┌──

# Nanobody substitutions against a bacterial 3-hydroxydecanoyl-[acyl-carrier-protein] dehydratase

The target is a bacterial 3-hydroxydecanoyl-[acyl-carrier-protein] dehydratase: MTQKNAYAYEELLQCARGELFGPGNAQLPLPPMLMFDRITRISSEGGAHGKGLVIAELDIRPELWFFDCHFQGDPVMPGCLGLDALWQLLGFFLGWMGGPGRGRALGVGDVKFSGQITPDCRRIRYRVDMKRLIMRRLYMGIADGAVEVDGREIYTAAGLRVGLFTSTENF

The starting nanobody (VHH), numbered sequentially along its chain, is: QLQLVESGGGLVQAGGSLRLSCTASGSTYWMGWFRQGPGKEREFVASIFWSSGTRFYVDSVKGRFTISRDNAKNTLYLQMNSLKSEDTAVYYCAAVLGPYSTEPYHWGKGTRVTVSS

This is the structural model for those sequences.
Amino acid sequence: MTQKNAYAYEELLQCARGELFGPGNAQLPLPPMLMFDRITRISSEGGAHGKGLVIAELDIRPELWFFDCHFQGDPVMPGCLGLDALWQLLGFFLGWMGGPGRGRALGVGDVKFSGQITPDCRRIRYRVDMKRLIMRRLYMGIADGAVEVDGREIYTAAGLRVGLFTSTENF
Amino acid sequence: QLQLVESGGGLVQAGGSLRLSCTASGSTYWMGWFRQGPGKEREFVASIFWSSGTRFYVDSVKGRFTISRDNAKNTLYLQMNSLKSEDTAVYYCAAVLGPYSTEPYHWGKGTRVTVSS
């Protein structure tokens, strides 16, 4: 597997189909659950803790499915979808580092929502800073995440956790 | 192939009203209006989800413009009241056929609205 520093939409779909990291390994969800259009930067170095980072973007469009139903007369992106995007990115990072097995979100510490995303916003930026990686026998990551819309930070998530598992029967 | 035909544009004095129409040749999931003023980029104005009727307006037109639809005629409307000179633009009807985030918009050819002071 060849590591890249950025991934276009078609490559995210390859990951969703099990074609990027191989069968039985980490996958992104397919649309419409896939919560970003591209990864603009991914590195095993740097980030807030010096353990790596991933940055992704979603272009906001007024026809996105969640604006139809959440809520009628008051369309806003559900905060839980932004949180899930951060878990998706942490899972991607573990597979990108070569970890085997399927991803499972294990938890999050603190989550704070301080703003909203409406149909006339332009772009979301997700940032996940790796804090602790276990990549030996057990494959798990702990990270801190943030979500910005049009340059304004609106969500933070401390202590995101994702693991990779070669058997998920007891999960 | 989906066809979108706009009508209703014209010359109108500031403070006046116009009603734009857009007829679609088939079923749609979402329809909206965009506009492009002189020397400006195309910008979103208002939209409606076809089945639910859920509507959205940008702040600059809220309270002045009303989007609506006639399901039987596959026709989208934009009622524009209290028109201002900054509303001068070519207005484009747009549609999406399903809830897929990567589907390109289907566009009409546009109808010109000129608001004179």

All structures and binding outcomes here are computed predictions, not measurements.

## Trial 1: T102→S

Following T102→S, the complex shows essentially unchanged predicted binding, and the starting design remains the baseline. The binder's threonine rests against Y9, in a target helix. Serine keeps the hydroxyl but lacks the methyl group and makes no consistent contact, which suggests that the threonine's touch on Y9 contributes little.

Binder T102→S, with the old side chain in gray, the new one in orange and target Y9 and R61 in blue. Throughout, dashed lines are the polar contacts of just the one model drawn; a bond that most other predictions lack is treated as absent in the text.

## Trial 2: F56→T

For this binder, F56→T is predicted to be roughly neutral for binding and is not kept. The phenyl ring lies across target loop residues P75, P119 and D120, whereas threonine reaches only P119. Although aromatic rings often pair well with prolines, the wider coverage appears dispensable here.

└──
┌──

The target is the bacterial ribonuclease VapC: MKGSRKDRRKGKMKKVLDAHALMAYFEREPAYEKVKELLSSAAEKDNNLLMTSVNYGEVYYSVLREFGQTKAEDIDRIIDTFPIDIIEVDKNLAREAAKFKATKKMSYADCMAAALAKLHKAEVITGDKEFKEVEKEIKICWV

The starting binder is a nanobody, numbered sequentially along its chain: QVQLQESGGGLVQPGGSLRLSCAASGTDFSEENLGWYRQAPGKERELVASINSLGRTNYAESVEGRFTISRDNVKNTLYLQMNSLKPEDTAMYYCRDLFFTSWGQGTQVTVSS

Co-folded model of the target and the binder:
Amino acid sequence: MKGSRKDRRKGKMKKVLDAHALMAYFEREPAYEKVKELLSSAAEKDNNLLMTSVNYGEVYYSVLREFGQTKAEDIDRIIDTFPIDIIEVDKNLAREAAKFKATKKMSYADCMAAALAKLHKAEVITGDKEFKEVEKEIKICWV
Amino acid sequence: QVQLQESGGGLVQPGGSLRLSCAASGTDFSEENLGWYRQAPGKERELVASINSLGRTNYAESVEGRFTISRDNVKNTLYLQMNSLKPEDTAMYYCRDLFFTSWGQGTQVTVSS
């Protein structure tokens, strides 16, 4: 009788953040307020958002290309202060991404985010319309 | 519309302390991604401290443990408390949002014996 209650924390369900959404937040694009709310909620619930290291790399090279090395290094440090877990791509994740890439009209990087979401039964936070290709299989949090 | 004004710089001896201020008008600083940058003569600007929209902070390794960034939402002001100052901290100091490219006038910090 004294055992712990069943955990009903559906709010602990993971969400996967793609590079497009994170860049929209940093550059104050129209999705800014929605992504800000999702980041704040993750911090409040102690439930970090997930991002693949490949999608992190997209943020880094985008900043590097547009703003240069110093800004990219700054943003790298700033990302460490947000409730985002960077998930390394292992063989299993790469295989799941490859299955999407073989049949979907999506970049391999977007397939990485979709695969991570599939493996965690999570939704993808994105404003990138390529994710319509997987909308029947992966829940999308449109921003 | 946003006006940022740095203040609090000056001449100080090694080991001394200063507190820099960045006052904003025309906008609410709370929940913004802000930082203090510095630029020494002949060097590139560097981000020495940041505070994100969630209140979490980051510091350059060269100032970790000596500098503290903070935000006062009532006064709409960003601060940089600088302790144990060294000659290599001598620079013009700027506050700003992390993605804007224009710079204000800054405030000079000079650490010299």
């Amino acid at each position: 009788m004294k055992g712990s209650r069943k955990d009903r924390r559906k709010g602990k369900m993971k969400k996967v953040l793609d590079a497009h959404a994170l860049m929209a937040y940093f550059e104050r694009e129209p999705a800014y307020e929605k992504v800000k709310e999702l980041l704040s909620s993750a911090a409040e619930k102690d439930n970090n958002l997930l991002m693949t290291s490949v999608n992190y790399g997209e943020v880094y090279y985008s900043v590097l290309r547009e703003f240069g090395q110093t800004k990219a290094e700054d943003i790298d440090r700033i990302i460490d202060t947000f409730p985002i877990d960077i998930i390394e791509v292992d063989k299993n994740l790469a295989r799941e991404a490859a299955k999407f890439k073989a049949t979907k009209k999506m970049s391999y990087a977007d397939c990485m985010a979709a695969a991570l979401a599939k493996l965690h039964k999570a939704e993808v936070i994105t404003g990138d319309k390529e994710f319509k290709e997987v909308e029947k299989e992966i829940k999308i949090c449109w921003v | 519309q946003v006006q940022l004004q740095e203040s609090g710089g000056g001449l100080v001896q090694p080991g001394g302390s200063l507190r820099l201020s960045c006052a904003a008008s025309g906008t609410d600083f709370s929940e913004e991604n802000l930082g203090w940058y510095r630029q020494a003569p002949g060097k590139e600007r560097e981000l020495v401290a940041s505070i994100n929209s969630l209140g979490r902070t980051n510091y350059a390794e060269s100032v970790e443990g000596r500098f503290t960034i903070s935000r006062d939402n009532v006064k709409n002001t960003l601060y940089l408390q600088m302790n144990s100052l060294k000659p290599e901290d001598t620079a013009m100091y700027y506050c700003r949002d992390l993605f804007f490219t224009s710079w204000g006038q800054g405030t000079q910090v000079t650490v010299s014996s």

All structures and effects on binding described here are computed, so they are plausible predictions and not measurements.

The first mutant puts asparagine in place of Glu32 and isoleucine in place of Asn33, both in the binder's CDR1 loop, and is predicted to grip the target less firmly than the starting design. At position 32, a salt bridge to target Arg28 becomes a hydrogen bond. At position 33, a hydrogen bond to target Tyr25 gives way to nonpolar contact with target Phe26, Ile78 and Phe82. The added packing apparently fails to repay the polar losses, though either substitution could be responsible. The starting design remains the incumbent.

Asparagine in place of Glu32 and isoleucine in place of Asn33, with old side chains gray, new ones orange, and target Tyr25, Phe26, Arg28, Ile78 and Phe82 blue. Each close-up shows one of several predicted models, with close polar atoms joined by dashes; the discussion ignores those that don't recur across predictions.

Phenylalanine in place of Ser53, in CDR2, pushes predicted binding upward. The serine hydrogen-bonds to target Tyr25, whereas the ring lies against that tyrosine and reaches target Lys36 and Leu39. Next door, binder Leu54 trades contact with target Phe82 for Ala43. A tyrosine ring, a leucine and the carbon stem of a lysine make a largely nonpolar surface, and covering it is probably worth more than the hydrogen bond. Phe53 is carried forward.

└──

• _WORK ORDER_
Your answer should be the lines of the listing above between the line holding "All structures and binding" and the line holding "## Trial 1: T102→S", inclusive, restated word for word and alone.

• _WRITTEN REPLY_
All structures and binding outcomes here are computed predictions, not measurements.

## Trial 1: T102→S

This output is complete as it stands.